Vlad turned and went to sit on the edge of the big four-poster bed. His feet didn’t quite touch the ground, so he rested his heels on the edge of the bedframe instead.

Something in Cicero had changed since Vlad had accepted his offer. He projected calmness now, his expression soft and kind as he moved to sit beside Vlad. Close, but not crowding.

Vlad realized, to his surprise and embarrassment, that his palms were sweating. He wiped them on the legs of his pants. His voice came out rough, and he’d never felt so keenly like a boy playing at being a man.

“I know how this works. But…I’ve never done it. Obviously.”

Cicero huffed a soft laugh, his smile fond. “It’s alright; it won’t be hard. You start – offer me your wrist. I’ll go under first. Then.” He reached to pull his hair over one shoulder, exposing his throat on the near side. “Come find me.”

Vlad wet his lips. “But what if – what if I can’t do it? Val’s the dream-walker, not me.”

Cicero shook his head slightly. “You can. This is ancient, Vlad. This is how it’s supposed to be.” He reached to place a careful hand on the top of Vlad’s head, and it had an immediate grounding affect. Even with one eye, his gaze was quietly earnest. “I won’t let you get lost in the fog. Trust me on that.”

“I do trust you.” One of the only ones he trusted now.

Vlad brought his own wrist to his mouth and stared at it a moment, breath hitching. No going back after this. His fangs elongated in his mouth and he bit hard, punched through the skin.

When he offered the bleeding wound, Cicero took his arm into two reverent hands and lifted it to his face. Breathed the scent in, once, deep, eyes closed, and fastened his mouth to the open vein.

No one had ever fed from Vlad before, so he wasn’t anticipating the shock of it. A sensation like the prickling of his skin just before a thunderstorm. A wash of heat chased by cold, pleasurable little ripples.

He lost himself to it, for a moment. Was this what George had felt, all those years ago in the chapel at Edirne? The drug-like calm?

But no, a binding went both ways. He shook off his stupor.

Cicero was still too thin, undoubtedly weak, but his pulse throbbed, strong and visible in the side of his throat, a tempting stretch of clean, unmarked skin. Living blood, so rare, a feast he always denied himself. And here, wolf blood, offered freely, out of loyalty and love.

He couldn’t help the sound he made as he leaned in and bit, a low, pleased growl.

Cicero responded, a muffled huff of breath, encouraging.

And then the blood hit Vlad’s tongue.

He drank. Velvet, lush; no wine had ever tasted so sweet. Necessary, too perfect to be illicit; the taste of it wasright.

At first he only drank, and for the first time in so, so long he felt whole. Cradled in the dark, a part of something bigger and stronger than himself.
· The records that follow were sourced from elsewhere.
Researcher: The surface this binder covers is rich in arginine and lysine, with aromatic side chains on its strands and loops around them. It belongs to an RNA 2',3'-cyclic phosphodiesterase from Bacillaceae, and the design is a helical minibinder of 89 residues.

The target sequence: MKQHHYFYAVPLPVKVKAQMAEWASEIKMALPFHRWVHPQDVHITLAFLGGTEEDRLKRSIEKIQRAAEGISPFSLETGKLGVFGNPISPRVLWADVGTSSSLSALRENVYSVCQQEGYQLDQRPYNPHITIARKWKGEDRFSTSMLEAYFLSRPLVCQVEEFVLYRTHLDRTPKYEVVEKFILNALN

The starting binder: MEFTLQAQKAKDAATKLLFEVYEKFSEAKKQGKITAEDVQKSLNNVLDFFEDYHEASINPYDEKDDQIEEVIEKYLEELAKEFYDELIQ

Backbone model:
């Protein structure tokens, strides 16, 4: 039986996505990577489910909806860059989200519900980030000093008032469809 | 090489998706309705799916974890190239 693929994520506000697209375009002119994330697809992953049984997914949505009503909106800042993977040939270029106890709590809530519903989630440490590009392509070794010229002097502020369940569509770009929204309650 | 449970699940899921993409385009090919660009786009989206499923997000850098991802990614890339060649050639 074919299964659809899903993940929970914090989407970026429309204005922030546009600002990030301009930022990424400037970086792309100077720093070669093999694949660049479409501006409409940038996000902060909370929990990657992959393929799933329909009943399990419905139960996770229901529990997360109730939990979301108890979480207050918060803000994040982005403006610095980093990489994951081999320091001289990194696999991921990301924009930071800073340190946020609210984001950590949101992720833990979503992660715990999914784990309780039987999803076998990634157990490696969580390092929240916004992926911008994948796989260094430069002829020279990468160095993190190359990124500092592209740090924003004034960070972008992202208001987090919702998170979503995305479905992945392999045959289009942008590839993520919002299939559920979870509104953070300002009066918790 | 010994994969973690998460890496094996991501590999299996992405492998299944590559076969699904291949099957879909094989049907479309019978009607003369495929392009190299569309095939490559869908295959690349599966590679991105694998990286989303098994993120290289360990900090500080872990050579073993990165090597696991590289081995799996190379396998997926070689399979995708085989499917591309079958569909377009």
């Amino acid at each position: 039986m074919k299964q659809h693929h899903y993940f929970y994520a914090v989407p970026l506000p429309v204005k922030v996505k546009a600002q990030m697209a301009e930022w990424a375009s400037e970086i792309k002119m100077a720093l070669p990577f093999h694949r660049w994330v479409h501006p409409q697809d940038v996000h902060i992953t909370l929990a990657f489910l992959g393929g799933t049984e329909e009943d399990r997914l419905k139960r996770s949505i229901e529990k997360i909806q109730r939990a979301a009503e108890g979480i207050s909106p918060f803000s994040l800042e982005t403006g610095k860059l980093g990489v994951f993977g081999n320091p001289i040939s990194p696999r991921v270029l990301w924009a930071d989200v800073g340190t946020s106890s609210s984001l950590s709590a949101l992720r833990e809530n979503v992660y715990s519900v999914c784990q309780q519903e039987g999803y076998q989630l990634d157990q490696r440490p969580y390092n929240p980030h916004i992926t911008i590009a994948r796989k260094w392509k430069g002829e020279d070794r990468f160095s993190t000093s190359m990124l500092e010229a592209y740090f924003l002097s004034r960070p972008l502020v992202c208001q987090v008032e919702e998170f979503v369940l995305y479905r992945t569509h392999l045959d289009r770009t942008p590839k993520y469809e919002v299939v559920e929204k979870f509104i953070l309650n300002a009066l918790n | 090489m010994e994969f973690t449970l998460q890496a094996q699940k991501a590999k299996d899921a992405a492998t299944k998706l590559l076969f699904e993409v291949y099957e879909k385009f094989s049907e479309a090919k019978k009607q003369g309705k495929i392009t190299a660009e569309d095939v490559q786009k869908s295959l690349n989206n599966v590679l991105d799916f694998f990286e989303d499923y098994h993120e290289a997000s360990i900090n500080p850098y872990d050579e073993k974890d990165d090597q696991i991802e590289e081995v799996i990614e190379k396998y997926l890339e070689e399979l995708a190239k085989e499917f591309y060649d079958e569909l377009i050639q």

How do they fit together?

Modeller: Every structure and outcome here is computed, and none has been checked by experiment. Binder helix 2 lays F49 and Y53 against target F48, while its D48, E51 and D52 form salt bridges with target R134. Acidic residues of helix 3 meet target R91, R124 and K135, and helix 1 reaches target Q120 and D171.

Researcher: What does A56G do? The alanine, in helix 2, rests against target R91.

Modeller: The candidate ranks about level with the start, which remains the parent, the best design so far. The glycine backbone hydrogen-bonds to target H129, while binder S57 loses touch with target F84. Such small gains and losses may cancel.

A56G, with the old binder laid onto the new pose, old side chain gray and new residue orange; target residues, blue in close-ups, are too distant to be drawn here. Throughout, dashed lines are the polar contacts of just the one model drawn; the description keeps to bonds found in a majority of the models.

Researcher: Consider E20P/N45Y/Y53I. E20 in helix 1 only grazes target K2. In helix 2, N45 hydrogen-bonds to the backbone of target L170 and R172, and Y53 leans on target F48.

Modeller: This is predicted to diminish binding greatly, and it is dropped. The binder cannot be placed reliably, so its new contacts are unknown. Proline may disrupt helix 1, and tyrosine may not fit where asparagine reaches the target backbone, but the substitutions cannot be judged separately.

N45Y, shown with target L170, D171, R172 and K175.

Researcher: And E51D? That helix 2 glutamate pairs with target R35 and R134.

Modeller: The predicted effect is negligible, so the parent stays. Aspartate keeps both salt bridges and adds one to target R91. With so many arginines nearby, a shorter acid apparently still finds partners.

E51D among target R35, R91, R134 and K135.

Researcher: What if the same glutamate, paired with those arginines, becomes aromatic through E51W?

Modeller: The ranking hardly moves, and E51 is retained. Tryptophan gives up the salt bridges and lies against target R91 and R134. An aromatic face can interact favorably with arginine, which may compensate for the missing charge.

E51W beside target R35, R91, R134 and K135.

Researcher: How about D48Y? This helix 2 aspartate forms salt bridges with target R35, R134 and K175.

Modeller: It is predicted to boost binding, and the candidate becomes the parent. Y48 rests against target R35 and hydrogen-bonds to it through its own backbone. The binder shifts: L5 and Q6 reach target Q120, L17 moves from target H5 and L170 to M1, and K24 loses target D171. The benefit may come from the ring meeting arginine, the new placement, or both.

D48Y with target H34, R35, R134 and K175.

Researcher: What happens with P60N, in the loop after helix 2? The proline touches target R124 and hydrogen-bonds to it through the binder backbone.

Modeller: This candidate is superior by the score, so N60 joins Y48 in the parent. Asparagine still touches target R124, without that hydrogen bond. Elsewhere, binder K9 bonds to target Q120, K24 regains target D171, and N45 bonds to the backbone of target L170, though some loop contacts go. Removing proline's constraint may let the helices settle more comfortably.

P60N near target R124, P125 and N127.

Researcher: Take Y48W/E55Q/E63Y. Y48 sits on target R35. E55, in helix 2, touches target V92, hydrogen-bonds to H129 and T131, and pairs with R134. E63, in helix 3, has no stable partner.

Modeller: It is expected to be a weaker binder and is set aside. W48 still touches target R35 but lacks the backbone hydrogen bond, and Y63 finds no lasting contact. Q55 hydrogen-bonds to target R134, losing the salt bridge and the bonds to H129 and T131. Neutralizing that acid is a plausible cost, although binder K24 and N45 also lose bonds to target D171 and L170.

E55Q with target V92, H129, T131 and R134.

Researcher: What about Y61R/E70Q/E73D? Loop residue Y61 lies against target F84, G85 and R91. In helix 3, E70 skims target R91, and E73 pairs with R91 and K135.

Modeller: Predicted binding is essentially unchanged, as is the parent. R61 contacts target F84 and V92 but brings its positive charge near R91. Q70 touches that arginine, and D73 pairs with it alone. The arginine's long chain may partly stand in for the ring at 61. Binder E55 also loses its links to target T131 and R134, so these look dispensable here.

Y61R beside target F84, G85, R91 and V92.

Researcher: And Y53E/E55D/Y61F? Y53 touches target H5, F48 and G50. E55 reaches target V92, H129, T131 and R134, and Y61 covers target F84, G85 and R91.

But then he found that he stood on an empty plain, stars bright above him in a moonless sky, a twilight fog swirling up from the ground, wrapping around him close as a blanket. A wolf stalked out of the shadows toward him, through the mist, a great shaggy brown beast with only one golden eye. He came up to Vlad, tongue out, tail wagging. Pressed his head into Vlad’s outstretched palm.